### [What this task involves]
Output the entries word for word. Omit images.

[Records from a data collection]
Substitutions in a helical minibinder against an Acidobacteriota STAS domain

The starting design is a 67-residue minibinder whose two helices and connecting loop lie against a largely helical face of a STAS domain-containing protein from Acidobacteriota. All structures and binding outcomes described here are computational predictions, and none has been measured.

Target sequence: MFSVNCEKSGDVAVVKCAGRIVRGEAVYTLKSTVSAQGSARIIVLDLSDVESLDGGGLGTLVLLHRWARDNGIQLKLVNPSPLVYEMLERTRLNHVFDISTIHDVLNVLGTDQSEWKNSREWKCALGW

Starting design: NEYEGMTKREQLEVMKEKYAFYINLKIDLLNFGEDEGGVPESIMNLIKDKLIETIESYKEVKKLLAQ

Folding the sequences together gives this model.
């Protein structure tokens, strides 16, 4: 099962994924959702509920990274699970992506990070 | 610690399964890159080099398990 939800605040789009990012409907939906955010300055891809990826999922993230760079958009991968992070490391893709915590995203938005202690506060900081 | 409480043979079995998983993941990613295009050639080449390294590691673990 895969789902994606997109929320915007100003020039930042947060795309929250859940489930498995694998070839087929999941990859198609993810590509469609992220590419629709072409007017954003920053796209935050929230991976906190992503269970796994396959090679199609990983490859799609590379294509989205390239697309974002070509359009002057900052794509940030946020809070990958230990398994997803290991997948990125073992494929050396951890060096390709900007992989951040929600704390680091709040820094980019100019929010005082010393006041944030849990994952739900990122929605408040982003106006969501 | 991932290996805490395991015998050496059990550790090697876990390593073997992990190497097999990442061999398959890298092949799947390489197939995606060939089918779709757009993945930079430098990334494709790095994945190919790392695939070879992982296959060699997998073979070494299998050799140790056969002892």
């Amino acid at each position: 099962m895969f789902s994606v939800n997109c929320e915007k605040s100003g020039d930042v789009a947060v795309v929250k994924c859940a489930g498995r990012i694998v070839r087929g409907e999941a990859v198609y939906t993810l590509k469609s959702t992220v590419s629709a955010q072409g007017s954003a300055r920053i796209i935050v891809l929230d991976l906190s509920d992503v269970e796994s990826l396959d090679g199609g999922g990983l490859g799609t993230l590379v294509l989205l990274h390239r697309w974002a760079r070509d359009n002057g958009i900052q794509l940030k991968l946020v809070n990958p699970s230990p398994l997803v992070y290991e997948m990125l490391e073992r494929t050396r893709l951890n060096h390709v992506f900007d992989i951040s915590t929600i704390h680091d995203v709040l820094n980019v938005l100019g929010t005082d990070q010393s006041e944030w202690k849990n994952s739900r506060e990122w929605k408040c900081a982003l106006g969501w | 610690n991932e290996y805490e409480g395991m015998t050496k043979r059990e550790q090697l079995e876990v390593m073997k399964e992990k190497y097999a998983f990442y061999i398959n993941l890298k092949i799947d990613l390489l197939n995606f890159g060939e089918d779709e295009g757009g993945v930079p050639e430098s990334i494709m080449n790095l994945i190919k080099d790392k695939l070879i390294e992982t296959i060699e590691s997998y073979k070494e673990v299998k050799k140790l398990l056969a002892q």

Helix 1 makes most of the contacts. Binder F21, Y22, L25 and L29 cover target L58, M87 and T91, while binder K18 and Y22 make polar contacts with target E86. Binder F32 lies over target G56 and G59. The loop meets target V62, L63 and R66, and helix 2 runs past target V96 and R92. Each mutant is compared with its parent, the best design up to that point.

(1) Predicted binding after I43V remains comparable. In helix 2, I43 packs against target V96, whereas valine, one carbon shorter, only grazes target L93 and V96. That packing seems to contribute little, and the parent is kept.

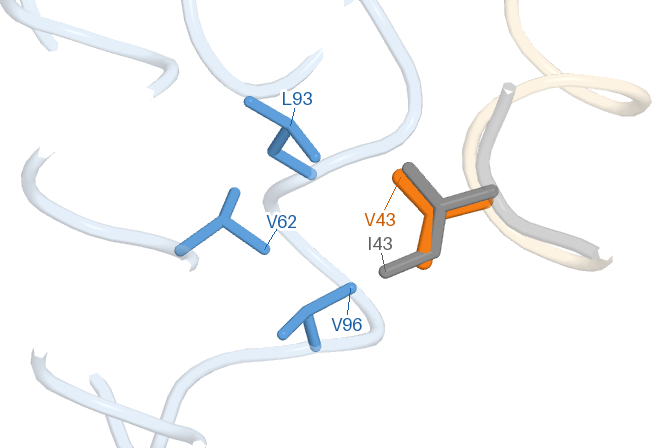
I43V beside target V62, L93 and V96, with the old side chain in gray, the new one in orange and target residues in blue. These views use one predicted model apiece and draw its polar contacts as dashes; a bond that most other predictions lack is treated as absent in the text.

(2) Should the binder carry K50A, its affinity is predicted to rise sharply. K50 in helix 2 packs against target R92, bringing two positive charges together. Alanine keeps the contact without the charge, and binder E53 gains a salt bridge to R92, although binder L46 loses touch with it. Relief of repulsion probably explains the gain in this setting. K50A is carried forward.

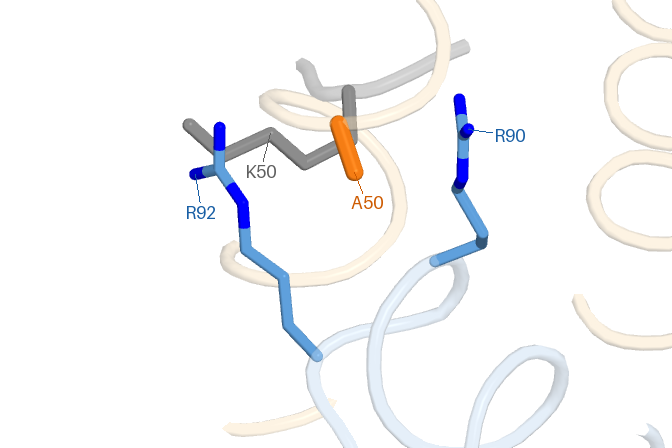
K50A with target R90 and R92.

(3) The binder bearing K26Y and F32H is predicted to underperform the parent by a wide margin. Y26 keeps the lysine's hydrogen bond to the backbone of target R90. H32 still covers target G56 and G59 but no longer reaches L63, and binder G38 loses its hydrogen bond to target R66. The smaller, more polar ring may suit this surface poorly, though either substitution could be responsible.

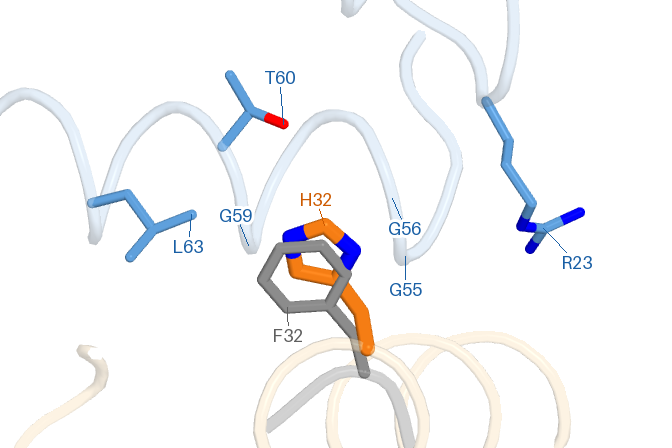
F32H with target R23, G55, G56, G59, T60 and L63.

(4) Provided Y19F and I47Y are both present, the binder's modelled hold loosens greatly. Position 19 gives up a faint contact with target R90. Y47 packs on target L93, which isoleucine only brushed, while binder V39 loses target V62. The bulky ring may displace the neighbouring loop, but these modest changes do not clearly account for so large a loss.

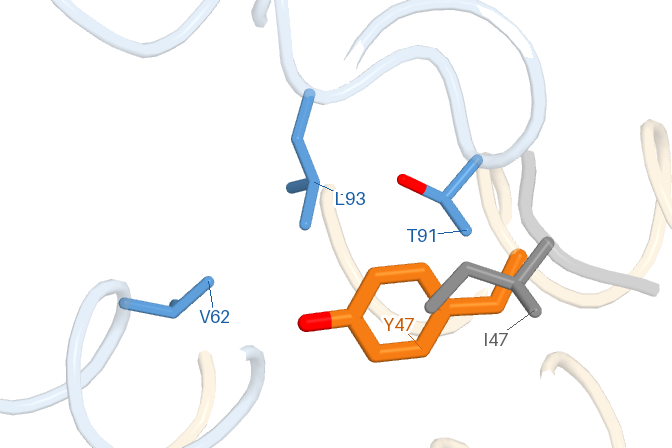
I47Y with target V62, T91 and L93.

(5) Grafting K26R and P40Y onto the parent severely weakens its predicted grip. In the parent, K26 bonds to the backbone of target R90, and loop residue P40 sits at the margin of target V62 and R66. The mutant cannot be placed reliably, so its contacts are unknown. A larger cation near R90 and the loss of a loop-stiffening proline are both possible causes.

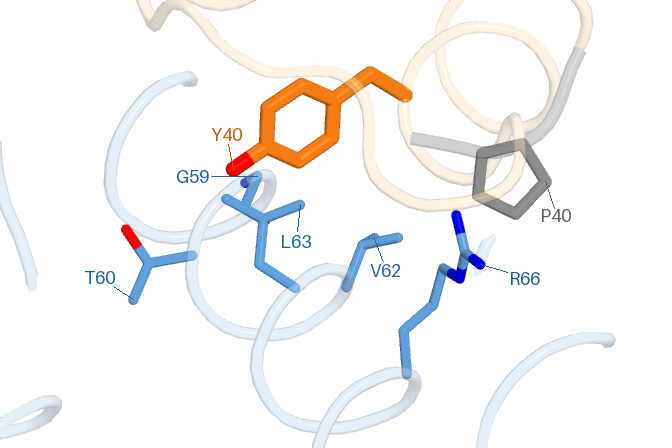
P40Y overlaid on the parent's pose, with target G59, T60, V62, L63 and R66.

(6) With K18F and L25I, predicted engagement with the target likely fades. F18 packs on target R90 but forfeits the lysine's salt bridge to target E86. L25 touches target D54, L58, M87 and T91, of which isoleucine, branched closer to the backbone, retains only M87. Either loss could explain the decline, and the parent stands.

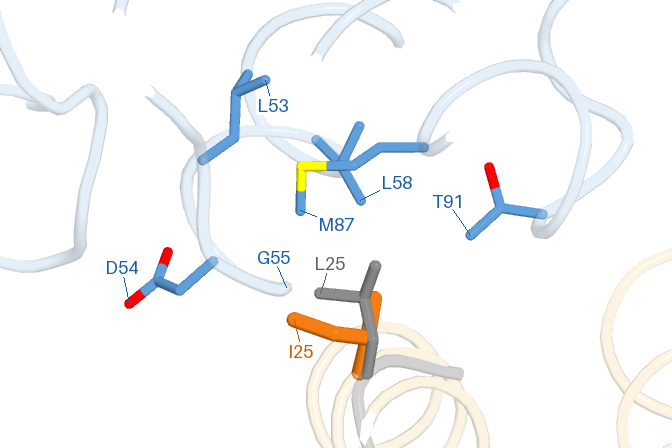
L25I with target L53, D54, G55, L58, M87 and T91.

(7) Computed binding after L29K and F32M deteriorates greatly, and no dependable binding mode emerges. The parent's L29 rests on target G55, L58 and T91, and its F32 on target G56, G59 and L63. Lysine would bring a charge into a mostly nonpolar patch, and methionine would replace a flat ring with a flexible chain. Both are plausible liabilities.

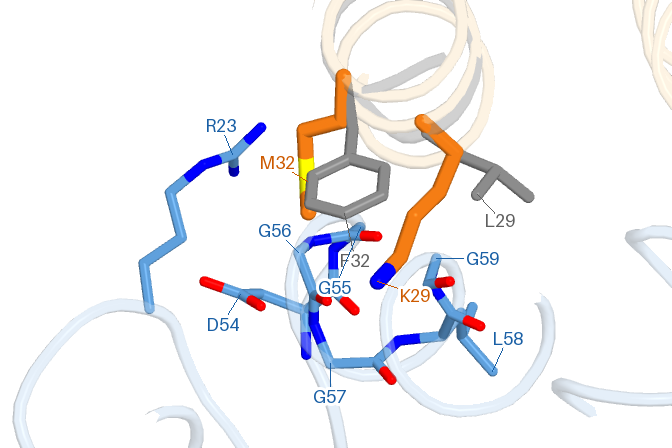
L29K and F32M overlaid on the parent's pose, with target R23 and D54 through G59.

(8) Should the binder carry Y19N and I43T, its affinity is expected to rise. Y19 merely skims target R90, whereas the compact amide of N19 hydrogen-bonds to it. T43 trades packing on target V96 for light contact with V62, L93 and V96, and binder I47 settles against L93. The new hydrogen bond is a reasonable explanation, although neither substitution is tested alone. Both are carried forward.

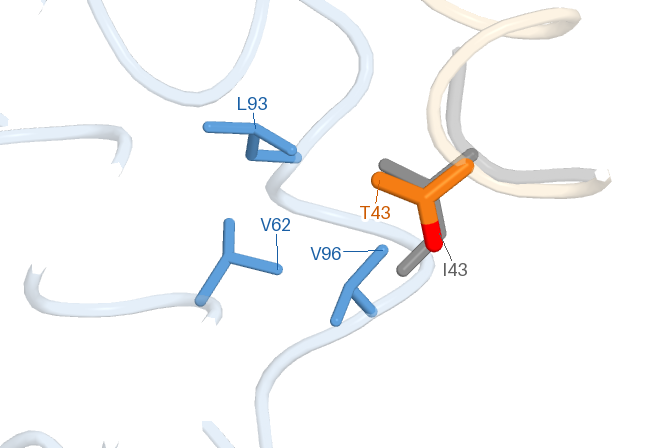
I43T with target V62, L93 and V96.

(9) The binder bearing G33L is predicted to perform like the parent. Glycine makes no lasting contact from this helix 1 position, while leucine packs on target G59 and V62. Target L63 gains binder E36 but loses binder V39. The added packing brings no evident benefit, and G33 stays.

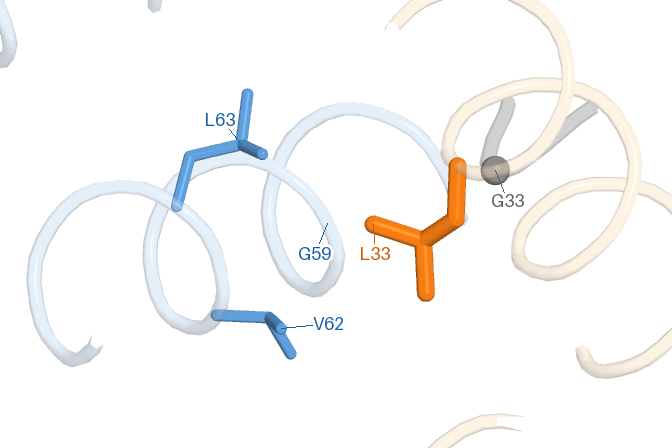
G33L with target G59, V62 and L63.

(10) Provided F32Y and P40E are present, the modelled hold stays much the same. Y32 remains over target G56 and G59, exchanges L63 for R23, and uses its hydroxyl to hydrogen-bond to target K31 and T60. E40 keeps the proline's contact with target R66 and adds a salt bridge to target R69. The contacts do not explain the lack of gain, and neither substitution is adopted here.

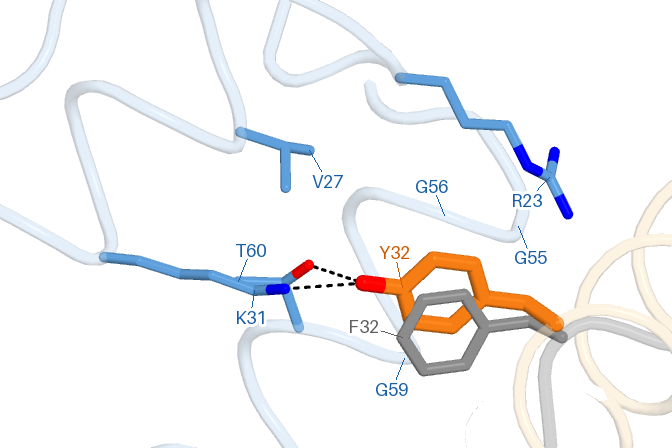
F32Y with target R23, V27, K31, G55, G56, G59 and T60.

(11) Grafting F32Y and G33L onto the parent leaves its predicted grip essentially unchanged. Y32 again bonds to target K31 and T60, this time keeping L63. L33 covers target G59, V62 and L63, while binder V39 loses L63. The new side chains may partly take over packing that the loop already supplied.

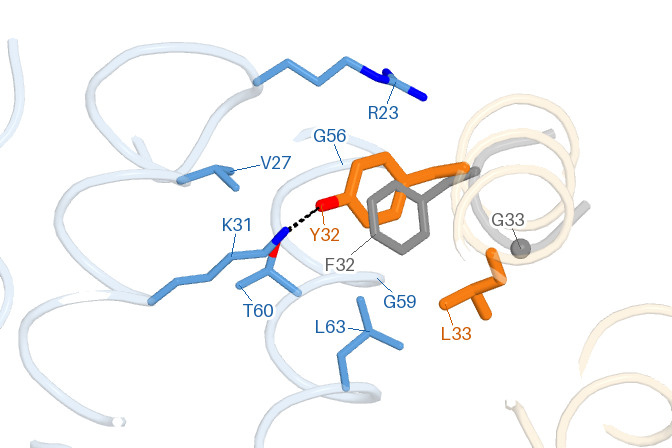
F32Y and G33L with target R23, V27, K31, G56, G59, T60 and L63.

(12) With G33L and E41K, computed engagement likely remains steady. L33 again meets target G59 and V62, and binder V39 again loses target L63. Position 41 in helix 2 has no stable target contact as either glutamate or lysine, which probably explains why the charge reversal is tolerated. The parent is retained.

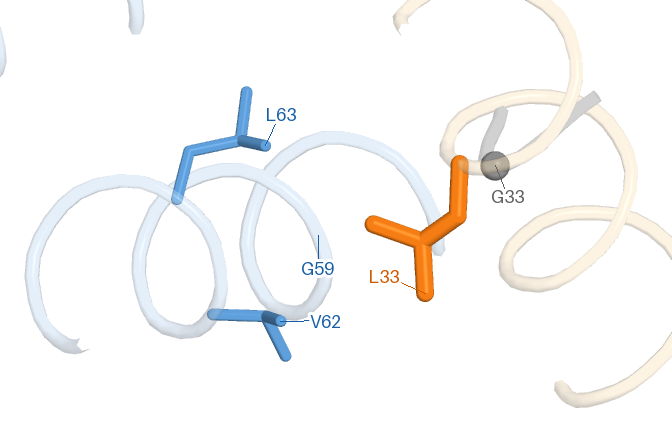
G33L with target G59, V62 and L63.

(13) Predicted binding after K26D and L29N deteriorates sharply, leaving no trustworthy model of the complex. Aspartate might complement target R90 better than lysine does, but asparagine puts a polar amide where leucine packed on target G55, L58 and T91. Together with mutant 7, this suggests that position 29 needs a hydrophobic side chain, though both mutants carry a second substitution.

### [Response box]
Substitutions in a helical minibinder against an Acidobacteriota STAS domain

The starting design is a 67-residue minibinder whose two helices and connecting loop lie against a largely helical face of a STAS domain-containing protein from Acidobacteriota. All structures and binding outcomes described here are computational predictions, and none has been measured.

Target sequence: MFSVNCEKSGDVAVVKCAGRIVRGEAVYTLKSTVSAQGSARIIVLDLSDVESLDGGGLGTLVLLHRWARDNGIQLKLVNPSPLVYEMLERTRLNHVFDISTIHDVLNVLGTDQSEWKNSREWKCALGW

Starting design: NEYEGMTKREQLEVMKEKYAFYINLKIDLLNFGEDEGGVPESIMNLIKDKLIETIESYKEVKKLLAQ

Folding the sequences together gives this model.
């Protein structure tokens, strides 16, 4: 099962994924959702509920990274699970992506990070 | 610690399964890159080099398990 939800605040789009990012409907939906955010300055891809990826999922993230760079958009991968992070490391893709915590995203938005202690506060900081 | 409480043979079995998983993941990613295009050639080449390294590691673990 895969789902994606997109929320915007100003020039930042947060795309929250859940489930498995694998070839087929999941990859198609993810590509469609992220590419629709072409007017954003920053796209935050929230991976906190992503269970796994396959090679199609990983490859799609590379294509989205390239697309974002070509359009002057900052794509940030946020809070990958230990398994997803290991997948990125073992494929050396951890060096390709900007992989951040929600704390680091709040820094980019100019929010005082010393006041944030849990994952739900990122929605408040982003106006969501 | 991932290996805490395991015998050496059990550790090697876990390593073997992990190497097999990442061999398959890298092949799947390489197939995606060939089918779709757009993945930079430098990334494709790095994945190919790392695939070879992982296959060699997998073979070494299998050799140790056969002892």
């Amino acid at each position: 099962m895969f789902s994606v939800n997109c929320e915007k605040s100003g020039d930042v789009a947060v795309v929250k994924c859940a489930g498995r990012i694998v070839r087929g409907e999941a990859v198609y939906t993810l590509k469609s959702t992220v590419s629709a955010q072409g007017s954003a300055r920053i796209i935050v891809l929230d991976l906190s509920d992503v269970e796994s990826l396959d090679g199609g999922g990983l490859g799609t993230l590379v294509l989205l990274h390239r697309w974002a760079r070509d359009n002057g958009i900052q794509l940030k991968l946020v809070n990958p699970s230990p398994l997803v992070y290991e997948m990125l490391e073992r494929t050396r893709l951890n060096h390709v992506f900007d992989i951040s915590t929600i704390h680091d995203v709040l820094n980019v938005l100019g929010t005082d990070q010393s006041e944030w202690k849990n994952s739900r506060e990122w929605k408040c900081a982003l106006g969501w | 610690n991932e290996y805490e409480g395991m015998t050496k043979r059990e550790q090697l079995e876990v390593m073997k399964e992990k190497y097999a998983f990442y061999i398959n993941l890298k092949i799947d990613l390489l197939n995606f890159g060939e089918d779709e295009g757009g993945v930079p050639e430098s990334i494709m080449n790095l994945i190919k080099d790392k695939l070879i390294e992982t296959i060699e590691s997998y073979k070494e673990v299998k050799k140790l398990l056969a002892q």

Helix 1 makes most of the contacts. Binder F21, Y22, L25 and L29 cover target L58, M87 and T91, while binder K18 and Y22 make polar contacts with target E86. Binder F32 lies over target G56 and G59. The loop meets target V62, L63 and R66, and helix 2 runs past target V96 and R92. Each mutant is compared with its parent, the best design up to that point.

(1) Predicted binding after I43V remains comparable. In helix 2, I43 packs against target V96, whereas valine, one carbon shorter, only grazes target L93 and V96. That packing seems to contribute little, and the parent is kept.

I43V beside target V62, L93 and V96, with the old side chain in gray, the new one in orange and target residues in blue. These views use one predicted model apiece and draw its polar contacts as dashes; a bond that most other predictions lack is treated as absent in the text.

(2) Should the binder carry K50A, its affinity is predicted to rise sharply. K50 in helix 2 packs against target R92, bringing two positive charges together. Alanine keeps the contact without the charge, and binder E53 gains a salt bridge to R92, although binder L46 loses touch with it. Relief of repulsion probably explains the gain in this setting. K50A is carried forward.

K50A with target R90 and R92.

(3) The binder bearing K26Y and F32H is predicted to underperform the parent by a wide margin. Y26 keeps the lysine's hydrogen bond to the backbone of target R90. H32 still covers target G56 and G59 but no longer reaches L63, and binder G38 loses its hydrogen bond to target R66. The smaller, more polar ring may suit this surface poorly, though either substitution could be responsible.

F32H with target R23, G55, G56, G59, T60 and L63.

(4) Provided Y19F and I47Y are both present, the binder's modelled hold loosens greatly. Position 19 gives up a faint contact with target R90. Y47 packs on target L93, which isoleucine only brushed, while binder V39 loses target V62. The bulky ring may displace the neighbouring loop, but these modest changes do not clearly account for so large a loss.

I47Y with target V62, T91 and L93.

(5) Grafting K26R and P40Y onto the parent severely weakens its predicted grip. In the parent, K26 bonds to the backbone of target R90, and loop residue P40 sits at the margin of target V62 and R66. The mutant cannot be placed reliably, so its contacts are unknown. A larger cation near R90 and the loss of a loop-stiffening proline are both possible causes.

P40Y overlaid on the parent's pose, with target G59, T60, V62, L63 and R66.

(6) With K18F and L25I, predicted engagement with the target likely fades. F18 packs on target R90 but forfeits the lysine's salt bridge to target E86. L25 touches target D54, L58, M87 and T91, of which isoleucine, branched closer to the backbone, retains only M87. Either loss could explain the decline, and the parent stands.

L25I with target L53, D54, G55, L58, M87 and T91.

(7) Computed binding after L29K and F32M deteriorates greatly, and no dependable binding mode emerges. The parent's L29 rests on target G55, L58 and T91, and its F32 on target G56, G59 and L63. Lysine would bring a charge into a mostly nonpolar patch, and methionine would replace a flat ring with a flexible chain. Both are plausible liabilities.

L29K and F32M overlaid on the parent's pose, with target R23 and D54 through G59.

(8) Should the binder carry Y19N and I43T, its affinity is expected to rise. Y19 merely skims target R90, whereas the compact amide of N19 hydrogen-bonds to it. T43 trades packing on target V96 for light contact with V62, L93 and V96, and binder I47 settles against L93. The new hydrogen bond is a reasonable explanation, although neither substitution is tested alone. Both are carried forward.

I43T with target V62, L93 and V96.

(9) The binder bearing G33L is predicted to perform like the parent. Glycine makes no lasting contact from this helix 1 position, while leucine packs on target G59 and V62. Target L63 gains binder E36 but loses binder V39. The added packing brings no evident benefit, and G33 stays.

G33L with target G59, V62 and L63.

(10) Provided F32Y and P40E are present, the modelled hold stays much the same. Y32 remains over target G56 and G59, exchanges L63 for R23, and uses its hydroxyl to hydrogen-bond to target K31 and T60. E40 keeps the proline's contact with target R66 and adds a salt bridge to target R69. The contacts do not explain the lack of gain, and neither substitution is adopted here.

F32Y with target R23, V27, K31, G55, G56, G59 and T60.

(11) Grafting F32Y and G33L onto the parent leaves its predicted grip essentially unchanged. Y32 again bonds to target K31 and T60, this time keeping L63. L33 covers target G59, V62 and L63, while binder V39 loses L63. The new side chains may partly take over packing that the loop already supplied.

F32Y and G33L with target R23, V27, K31, G56, G59, T60 and L63.

(12) With G33L and E41K, computed engagement likely remains steady. L33 again meets target G59 and V62, and binder V39 again loses target L63. Position 41 in helix 2 has no stable target contact as either glutamate or lysine, which probably explains why the charge reversal is tolerated. The parent is retained.

G33L with target G59, V62 and L63.

(13) Predicted binding after K26D and L29N deteriorates sharply, leaving no trustworthy model of the complex. Aspartate might complement target R90 better than lysine does, but asparagine puts a polar amide where leucine packed on target G55, L58 and T91. Together with mutant 7, this suggests that position 29 needs a hydrophobic side chain, though both mutants carry a second substitution.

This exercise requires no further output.